- **Exercise directions**: Transcribe the records below in full; pictures stay out of the copy.

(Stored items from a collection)
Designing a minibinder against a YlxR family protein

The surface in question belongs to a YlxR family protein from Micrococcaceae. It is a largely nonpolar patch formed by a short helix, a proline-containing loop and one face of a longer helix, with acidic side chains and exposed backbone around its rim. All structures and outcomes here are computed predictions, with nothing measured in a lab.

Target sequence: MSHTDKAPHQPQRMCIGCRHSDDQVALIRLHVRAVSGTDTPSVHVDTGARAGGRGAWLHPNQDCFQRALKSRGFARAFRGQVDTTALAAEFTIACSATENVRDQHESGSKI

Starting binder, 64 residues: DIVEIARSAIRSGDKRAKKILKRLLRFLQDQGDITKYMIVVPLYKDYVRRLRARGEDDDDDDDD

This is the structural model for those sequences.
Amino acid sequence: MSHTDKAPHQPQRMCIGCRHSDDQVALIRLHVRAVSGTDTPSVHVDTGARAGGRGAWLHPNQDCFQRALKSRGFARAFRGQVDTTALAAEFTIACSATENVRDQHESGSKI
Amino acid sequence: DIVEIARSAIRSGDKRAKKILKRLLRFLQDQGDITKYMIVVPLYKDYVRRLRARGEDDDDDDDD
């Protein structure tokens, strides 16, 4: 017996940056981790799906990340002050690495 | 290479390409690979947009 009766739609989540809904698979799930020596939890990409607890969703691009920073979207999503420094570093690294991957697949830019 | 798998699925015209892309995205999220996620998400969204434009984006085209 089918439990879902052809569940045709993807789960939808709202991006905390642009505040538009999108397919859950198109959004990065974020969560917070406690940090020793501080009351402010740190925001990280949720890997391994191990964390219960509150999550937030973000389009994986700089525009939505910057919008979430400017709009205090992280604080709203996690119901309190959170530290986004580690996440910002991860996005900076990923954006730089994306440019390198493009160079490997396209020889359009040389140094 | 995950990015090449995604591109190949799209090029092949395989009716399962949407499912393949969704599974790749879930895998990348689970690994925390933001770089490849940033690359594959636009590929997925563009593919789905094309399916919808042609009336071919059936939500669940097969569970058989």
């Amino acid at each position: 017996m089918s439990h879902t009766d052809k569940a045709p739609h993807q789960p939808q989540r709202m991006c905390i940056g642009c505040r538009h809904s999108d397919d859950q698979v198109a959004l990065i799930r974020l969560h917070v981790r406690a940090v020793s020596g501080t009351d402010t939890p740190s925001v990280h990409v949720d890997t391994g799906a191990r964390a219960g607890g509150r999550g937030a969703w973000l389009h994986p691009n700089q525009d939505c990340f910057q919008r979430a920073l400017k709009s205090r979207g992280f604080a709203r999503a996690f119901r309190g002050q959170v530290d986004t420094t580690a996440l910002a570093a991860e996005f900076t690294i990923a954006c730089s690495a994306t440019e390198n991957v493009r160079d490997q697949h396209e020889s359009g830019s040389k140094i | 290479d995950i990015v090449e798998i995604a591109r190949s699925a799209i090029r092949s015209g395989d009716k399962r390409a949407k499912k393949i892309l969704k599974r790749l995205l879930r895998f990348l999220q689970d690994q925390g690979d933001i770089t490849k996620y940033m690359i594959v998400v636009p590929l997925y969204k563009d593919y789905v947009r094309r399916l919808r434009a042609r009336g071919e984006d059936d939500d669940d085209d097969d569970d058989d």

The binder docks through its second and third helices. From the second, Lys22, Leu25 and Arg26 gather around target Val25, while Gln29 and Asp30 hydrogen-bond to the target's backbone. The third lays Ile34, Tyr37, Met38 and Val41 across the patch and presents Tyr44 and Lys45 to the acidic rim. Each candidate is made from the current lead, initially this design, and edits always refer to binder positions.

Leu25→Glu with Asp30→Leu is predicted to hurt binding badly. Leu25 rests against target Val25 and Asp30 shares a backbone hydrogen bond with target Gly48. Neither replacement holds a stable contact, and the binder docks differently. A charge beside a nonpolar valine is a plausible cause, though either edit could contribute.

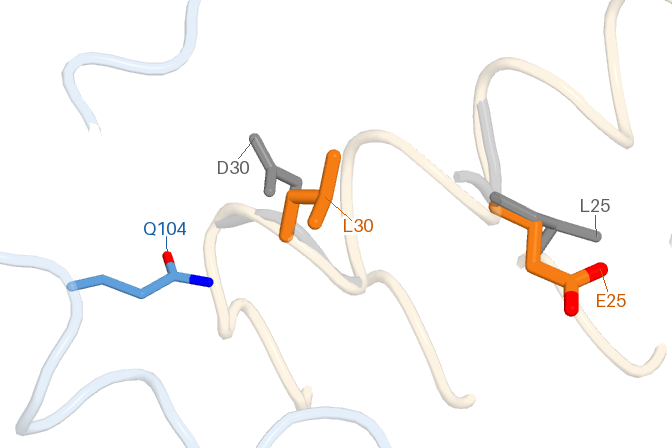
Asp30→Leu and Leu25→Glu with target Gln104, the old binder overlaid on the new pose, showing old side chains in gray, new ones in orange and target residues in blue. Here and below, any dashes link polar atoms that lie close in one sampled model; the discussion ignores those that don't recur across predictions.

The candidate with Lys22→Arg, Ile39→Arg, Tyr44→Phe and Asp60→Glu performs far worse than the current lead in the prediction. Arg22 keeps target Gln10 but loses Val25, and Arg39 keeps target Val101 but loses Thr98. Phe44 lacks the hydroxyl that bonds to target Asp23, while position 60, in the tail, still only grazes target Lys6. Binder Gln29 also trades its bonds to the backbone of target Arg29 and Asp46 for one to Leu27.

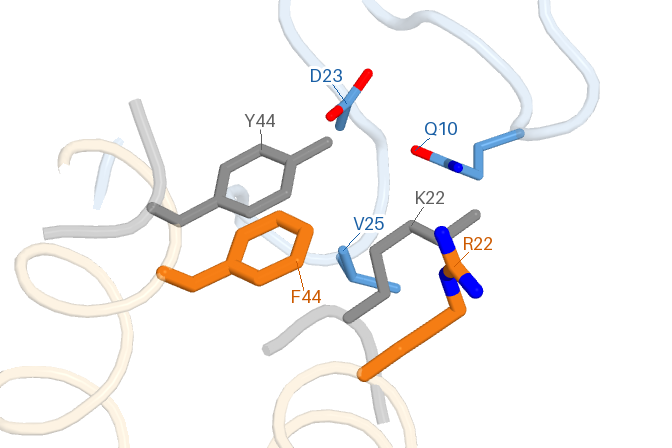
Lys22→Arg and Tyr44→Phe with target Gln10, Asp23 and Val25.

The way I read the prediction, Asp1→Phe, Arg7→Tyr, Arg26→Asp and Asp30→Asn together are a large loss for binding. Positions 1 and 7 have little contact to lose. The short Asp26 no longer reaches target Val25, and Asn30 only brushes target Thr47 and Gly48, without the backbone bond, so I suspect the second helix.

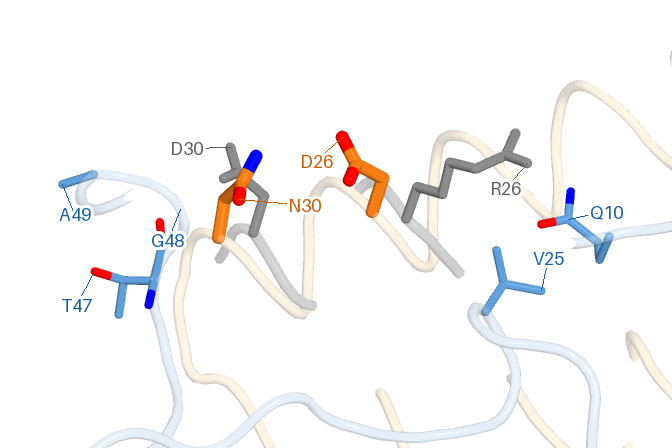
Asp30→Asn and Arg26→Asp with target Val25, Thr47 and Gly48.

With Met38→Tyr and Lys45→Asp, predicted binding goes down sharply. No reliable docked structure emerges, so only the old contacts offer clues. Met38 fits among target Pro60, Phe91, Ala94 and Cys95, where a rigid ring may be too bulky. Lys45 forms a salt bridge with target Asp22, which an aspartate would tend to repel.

- **Worked solution**:
Designing a minibinder against a YlxR family protein

The surface in question belongs to a YlxR family protein from Micrococcaceae. It is a largely nonpolar patch formed by a short helix, a proline-containing loop and one face of a longer helix, with acidic side chains and exposed backbone around its rim. All structures and outcomes here are computed predictions, with nothing measured in a lab.

Target sequence: MSHTDKAPHQPQRMCIGCRHSDDQVALIRLHVRAVSGTDTPSVHVDTGARAGGRGAWLHPNQDCFQRALKSRGFARAFRGQVDTTALAAEFTIACSATENVRDQHESGSKI

Starting binder, 64 residues: DIVEIARSAIRSGDKRAKKILKRLLRFLQDQGDITKYMIVVPLYKDYVRRLRARGEDDDDDDDD

This is the structural model for those sequences.
Amino acid sequence: MSHTDKAPHQPQRMCIGCRHSDDQVALIRLHVRAVSGTDTPSVHVDTGARAGGRGAWLHPNQDCFQRALKSRGFARAFRGQVDTTALAAEFTIACSATENVRDQHESGSKI
Amino acid sequence: DIVEIARSAIRSGDKRAKKILKRLLRFLQDQGDITKYMIVVPLYKDYVRRLRARGEDDDDDDDD
């Protein structure tokens, strides 16, 4: 017996940056981790799906990340002050690495 | 290479390409690979947009 009766739609989540809904698979799930020596939890990409607890969703691009920073979207999503420094570093690294991957697949830019 | 798998699925015209892309995205999220996620998400969204434009984006085209 089918439990879902052809569940045709993807789960939808709202991006905390642009505040538009999108397919859950198109959004990065974020969560917070406690940090020793501080009351402010740190925001990280949720890997391994191990964390219960509150999550937030973000389009994986700089525009939505910057919008979430400017709009205090992280604080709203996690119901309190959170530290986004580690996440910002991860996005900076990923954006730089994306440019390198493009160079490997396209020889359009040389140094 | 995950990015090449995604591109190949799209090029092949395989009716399962949407499912393949969704599974790749879930895998990348689970690994925390933001770089490849940033690359594959636009590929997925563009593919789905094309399916919808042609009336071919059936939500669940097969569970058989």
């Amino acid at each position: 017996m089918s439990h879902t009766d052809k569940a045709p739609h993807q789960p939808q989540r709202m991006c905390i940056g642009c505040r538009h809904s999108d397919d859950q698979v198109a959004l990065i799930r974020l969560h917070v981790r406690a940090v020793s020596g501080t009351d402010t939890p740190s925001v990280h990409v949720d890997t391994g799906a191990r964390a219960g607890g509150r999550g937030a969703w973000l389009h994986p691009n700089q525009d939505c990340f910057q919008r979430a920073l400017k709009s205090r979207g992280f604080a709203r999503a996690f119901r309190g002050q959170v530290d986004t420094t580690a996440l910002a570093a991860e996005f900076t690294i990923a954006c730089s690495a994306t440019e390198n991957v493009r160079d490997q697949h396209e020889s359009g830019s040389k140094i | 290479d995950i990015v090449e798998i995604a591109r190949s699925a799209i090029r092949s015209g395989d009716k399962r390409a949407k499912k393949i892309l969704k599974r790749l995205l879930r895998f990348l999220q689970d690994q925390g690979d933001i770089t490849k996620y940033m690359i594959v998400v636009p590929l997925y969204k563009d593919y789905v947009r094309r399916l919808r434009a042609r009336g071919e984006d059936d939500d669940d085209d097969d569970d058989d």

The binder docks through its second and third helices. From the second, Lys22, Leu25 and Arg26 gather around target Val25, while Gln29 and Asp30 hydrogen-bond to the target's backbone. The third lays Ile34, Tyr37, Met38 and Val41 across the patch and presents Tyr44 and Lys45 to the acidic rim. Each candidate is made from the current lead, initially this design, and edits always refer to binder positions.

Leu25→Glu with Asp30→Leu is predicted to hurt binding badly. Leu25 rests against target Val25 and Asp30 shares a backbone hydrogen bond with target Gly48. Neither replacement holds a stable contact, and the binder docks differently. A charge beside a nonpolar valine is a plausible cause, though either edit could contribute.

Asp30→Leu and Leu25→Glu with target Gln104, the old binder overlaid on the new pose, showing old side chains in gray, new ones in orange and target residues in blue. Here and below, any dashes link polar atoms that lie close in one sampled model; the discussion ignores those that don't recur across predictions.

The candidate with Lys22→Arg, Ile39→Arg, Tyr44→Phe and Asp60→Glu performs far worse than the current lead in the prediction. Arg22 keeps target Gln10 but loses Val25, and Arg39 keeps target Val101 but loses Thr98. Phe44 lacks the hydroxyl that bonds to target Asp23, while position 60, in the tail, still only grazes target Lys6. Binder Gln29 also trades its bonds to the backbone of target Arg29 and Asp46 for one to Leu27.

Lys22→Arg and Tyr44→Phe with target Gln10, Asp23 and Val25.

The way I read the prediction, Asp1→Phe, Arg7→Tyr, Arg26→Asp and Asp30→Asn together are a large loss for binding. Positions 1 and 7 have little contact to lose. The short Asp26 no longer reaches target Val25, and Asn30 only brushes target Thr47 and Gly48, without the backbone bond, so I suspect the second helix.

Asp30→Asn and Arg26→Asp with target Val25, Thr47 and Gly48.

With Met38→Tyr and Lys45→Asp, predicted binding goes down sharply. No reliable docked structure emerges, so only the old contacts offer clues. Met38 fits among target Pro60, Phe91, Ala94 and Cys95, where a rigid ring may be too bulky. Lys45 forms a salt bridge with target Asp22, which an aspartate would tend to repel.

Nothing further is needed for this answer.